**What to produce:**
Pull out from the material below all lines with "Amino".

※ ※ ※

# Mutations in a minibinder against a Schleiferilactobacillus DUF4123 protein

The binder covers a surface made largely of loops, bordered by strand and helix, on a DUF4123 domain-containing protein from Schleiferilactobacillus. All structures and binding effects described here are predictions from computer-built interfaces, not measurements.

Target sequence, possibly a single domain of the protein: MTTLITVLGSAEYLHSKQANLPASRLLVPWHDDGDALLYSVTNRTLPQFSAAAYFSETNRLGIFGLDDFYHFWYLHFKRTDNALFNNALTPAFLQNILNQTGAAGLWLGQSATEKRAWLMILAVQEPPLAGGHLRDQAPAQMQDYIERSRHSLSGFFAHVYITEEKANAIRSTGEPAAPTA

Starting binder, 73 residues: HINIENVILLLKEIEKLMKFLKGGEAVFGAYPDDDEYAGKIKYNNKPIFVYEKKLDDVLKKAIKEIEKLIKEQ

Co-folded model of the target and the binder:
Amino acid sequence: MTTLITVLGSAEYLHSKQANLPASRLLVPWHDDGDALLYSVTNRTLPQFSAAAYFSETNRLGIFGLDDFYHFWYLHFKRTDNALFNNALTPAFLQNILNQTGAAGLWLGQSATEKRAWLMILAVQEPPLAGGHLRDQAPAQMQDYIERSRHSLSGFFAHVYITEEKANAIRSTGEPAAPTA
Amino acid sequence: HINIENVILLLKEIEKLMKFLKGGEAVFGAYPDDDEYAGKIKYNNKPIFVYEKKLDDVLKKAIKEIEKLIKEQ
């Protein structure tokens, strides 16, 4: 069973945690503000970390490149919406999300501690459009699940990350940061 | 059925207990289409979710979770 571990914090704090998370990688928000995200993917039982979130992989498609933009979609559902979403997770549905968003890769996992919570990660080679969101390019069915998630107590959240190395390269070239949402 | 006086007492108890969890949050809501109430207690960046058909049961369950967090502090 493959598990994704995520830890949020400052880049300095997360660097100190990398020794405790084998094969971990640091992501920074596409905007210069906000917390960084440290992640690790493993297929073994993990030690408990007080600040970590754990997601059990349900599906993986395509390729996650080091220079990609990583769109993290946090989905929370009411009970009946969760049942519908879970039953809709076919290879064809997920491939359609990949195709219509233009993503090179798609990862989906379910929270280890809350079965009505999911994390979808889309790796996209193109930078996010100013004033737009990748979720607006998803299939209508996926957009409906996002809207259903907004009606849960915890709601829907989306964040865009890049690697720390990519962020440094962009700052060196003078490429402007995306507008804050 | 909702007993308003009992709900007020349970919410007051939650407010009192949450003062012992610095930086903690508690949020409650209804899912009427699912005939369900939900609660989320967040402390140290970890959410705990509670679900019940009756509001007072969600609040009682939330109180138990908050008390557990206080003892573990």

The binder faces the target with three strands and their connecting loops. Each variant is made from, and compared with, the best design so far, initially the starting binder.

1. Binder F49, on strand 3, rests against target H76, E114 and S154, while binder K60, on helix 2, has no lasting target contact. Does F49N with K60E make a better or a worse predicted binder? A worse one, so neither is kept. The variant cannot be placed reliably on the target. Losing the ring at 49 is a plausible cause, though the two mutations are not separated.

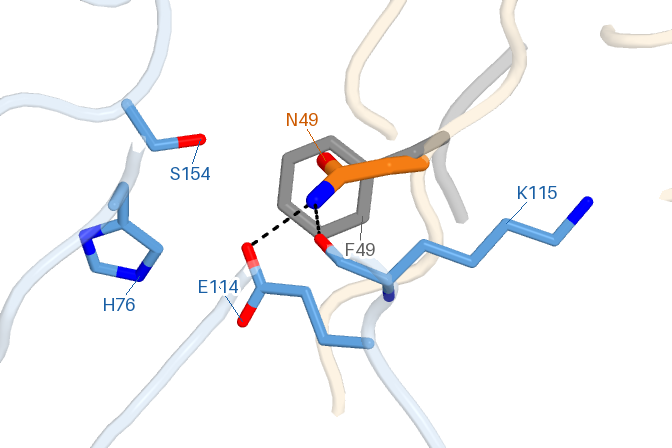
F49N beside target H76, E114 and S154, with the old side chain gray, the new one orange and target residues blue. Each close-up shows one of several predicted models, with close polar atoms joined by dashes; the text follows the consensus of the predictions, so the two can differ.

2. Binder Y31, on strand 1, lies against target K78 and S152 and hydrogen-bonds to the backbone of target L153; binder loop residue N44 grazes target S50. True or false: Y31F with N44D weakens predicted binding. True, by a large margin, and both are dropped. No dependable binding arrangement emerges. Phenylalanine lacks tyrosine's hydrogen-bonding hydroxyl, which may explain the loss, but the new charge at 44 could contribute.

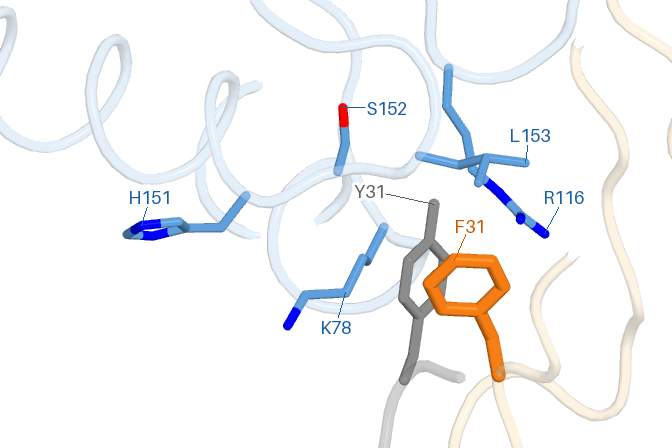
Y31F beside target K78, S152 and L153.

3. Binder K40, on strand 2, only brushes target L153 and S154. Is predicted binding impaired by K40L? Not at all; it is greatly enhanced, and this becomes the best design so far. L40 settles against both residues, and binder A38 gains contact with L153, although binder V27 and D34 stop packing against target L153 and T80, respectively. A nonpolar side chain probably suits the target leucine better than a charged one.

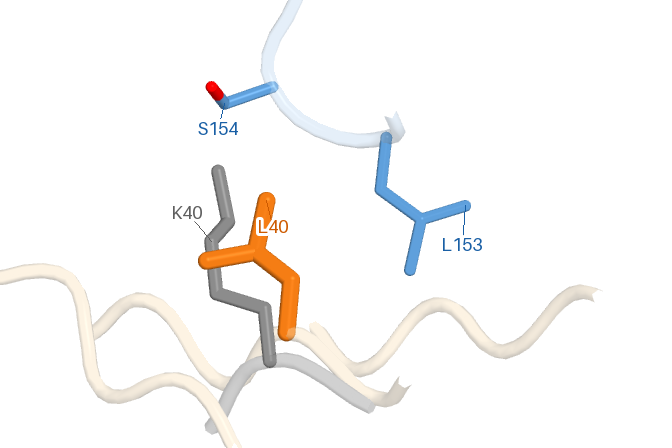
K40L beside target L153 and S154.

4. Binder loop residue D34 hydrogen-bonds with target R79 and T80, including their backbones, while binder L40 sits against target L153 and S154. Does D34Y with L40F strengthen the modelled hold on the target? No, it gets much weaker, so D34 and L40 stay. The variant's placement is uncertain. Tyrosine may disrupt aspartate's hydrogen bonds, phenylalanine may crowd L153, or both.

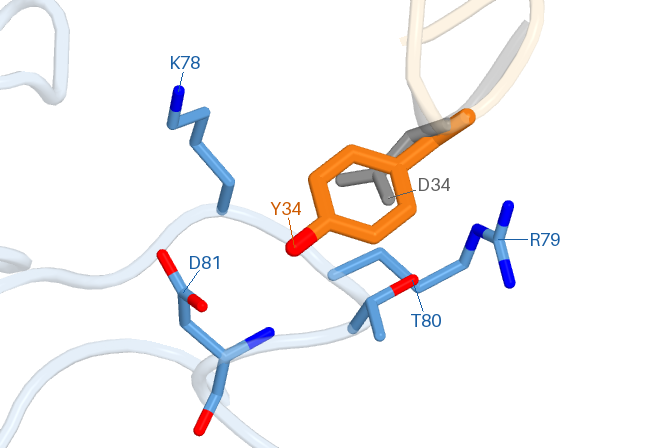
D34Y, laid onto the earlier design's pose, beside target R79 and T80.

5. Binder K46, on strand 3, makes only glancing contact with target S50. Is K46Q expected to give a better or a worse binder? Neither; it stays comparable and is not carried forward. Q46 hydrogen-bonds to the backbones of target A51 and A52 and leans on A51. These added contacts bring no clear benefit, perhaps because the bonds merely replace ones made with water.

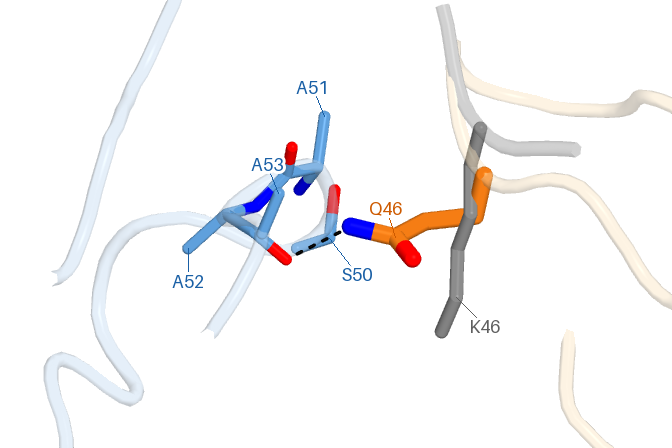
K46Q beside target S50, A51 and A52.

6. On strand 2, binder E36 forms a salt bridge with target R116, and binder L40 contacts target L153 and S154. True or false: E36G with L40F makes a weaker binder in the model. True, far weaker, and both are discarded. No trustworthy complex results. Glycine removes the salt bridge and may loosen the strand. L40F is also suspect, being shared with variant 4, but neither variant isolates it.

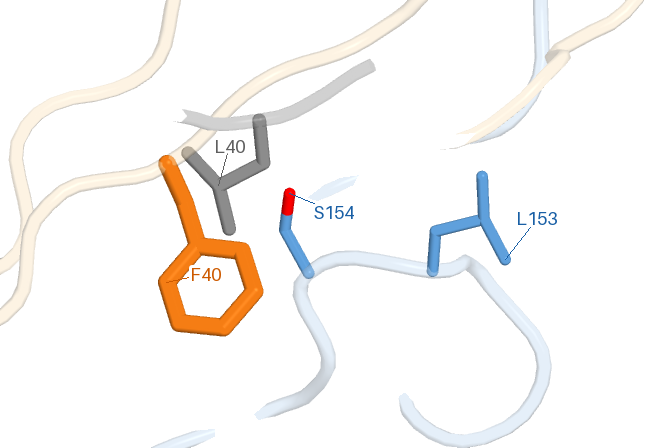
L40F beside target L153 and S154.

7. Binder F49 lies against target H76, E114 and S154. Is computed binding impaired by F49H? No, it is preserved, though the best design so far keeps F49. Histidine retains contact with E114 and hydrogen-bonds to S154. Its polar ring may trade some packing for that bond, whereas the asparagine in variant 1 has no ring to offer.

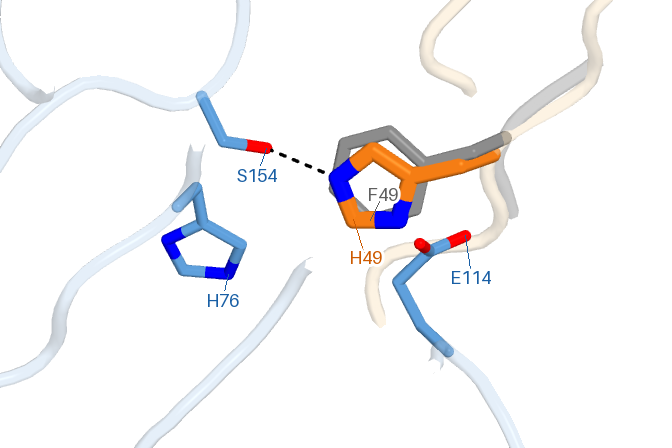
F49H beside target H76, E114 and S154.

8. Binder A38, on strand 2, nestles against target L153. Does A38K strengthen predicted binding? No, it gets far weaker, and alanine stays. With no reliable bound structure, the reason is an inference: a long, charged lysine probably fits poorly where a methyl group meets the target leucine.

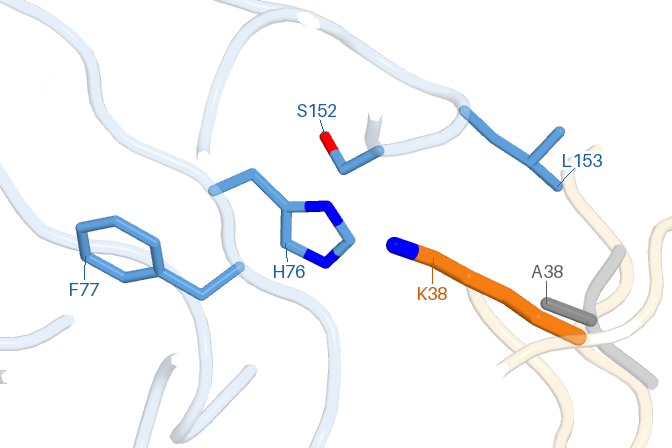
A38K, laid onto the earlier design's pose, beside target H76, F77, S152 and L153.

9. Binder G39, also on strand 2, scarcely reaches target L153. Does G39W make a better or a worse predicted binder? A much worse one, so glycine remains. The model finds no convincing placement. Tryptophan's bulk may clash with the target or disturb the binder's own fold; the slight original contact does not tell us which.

※ ※ ※

**Response to the task:**
Amino acid sequence: MTTLITVLGSAEYLHSKQANLPASRLLVPWHDDGDALLYSVTNRTLPQFSAAAYFSETNRLGIFGLDDFYHFWYLHFKRTDNALFNNALTPAFLQNILNQTGAAGLWLGQSATEKRAWLMILAVQEPPLAGGHLRDQAPAQMQDYIERSRHSLSGFFAHVYITEEKANAIRSTGEPAAPTA
Amino acid sequence: HINIENVILLLKEIEKLMKFLKGGEAVFGAYPDDDEYAGKIKYNNKPIFVYEKKLDDVLKKAIKEIEKLIKEQ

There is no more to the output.